__EXERCISE GOAL__
In the material below, find each line with the word "among" and copy it.

__EXCERPTED RECORDS__
......

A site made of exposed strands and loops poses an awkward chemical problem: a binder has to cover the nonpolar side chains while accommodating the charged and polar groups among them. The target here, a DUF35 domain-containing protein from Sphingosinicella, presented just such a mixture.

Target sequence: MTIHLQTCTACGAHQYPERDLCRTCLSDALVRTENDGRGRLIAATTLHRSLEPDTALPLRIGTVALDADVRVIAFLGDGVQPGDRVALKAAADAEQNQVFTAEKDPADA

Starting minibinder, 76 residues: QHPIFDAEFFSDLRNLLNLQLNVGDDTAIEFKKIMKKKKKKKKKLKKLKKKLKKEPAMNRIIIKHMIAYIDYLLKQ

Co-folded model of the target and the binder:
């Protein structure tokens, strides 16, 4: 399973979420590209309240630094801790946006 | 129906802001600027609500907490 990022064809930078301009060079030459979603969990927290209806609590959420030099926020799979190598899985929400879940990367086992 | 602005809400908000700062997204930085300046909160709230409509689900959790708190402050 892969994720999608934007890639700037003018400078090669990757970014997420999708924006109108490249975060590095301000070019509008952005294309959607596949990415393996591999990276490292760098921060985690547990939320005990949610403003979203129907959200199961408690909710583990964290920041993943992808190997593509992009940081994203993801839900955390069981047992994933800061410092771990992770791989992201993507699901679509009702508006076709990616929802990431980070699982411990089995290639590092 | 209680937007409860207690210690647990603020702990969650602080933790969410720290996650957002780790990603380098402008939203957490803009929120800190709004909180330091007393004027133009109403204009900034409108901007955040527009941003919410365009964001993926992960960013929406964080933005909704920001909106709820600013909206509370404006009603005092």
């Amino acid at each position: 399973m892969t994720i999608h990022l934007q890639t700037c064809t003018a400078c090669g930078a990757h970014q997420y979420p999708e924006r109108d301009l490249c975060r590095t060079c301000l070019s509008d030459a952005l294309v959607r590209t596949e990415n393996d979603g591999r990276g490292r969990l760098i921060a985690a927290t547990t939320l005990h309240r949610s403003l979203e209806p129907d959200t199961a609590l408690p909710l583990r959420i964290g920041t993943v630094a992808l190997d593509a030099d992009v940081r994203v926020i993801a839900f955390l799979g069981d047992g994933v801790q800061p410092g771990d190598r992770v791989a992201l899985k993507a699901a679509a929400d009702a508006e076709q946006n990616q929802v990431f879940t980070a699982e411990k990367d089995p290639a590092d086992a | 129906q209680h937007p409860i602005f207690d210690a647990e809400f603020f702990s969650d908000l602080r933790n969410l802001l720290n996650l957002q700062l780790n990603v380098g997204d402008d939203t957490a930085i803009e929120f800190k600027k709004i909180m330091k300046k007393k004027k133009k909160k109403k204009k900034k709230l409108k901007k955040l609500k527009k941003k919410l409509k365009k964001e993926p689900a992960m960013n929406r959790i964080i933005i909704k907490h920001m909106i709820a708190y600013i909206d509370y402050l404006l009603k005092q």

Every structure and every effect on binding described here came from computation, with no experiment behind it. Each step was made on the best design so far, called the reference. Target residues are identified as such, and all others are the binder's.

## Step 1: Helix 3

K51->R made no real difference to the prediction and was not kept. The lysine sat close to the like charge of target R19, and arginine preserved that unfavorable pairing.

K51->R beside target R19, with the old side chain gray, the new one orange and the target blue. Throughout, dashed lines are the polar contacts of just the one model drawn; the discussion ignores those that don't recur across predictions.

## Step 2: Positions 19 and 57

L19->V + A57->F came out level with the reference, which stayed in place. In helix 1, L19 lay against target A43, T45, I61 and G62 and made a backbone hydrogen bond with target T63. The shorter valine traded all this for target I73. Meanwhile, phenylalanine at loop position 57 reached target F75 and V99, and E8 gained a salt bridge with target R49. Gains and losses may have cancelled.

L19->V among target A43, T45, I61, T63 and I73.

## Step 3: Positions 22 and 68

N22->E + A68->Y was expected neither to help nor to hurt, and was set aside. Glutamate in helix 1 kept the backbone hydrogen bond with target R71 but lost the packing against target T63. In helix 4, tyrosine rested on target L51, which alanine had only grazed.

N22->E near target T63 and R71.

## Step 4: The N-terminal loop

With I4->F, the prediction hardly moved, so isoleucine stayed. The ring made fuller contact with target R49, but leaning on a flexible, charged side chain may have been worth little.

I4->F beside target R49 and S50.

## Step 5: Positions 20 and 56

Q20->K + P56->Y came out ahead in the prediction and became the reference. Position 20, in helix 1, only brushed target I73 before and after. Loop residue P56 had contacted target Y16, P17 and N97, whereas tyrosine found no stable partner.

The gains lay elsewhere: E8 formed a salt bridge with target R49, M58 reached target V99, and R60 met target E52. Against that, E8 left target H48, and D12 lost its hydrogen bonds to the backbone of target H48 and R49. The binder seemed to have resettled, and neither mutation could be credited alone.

......

__EXERCISE RESPONSE__
A site made of exposed strands and loops poses an awkward chemical problem: a binder has to cover the nonpolar side chains while accommodating the charged and polar groups among them. The target here, a DUF35 domain-containing protein from Sphingosinicella, presented just such a mixture.
L19->V among target A43, T45, I61, T63 and I73.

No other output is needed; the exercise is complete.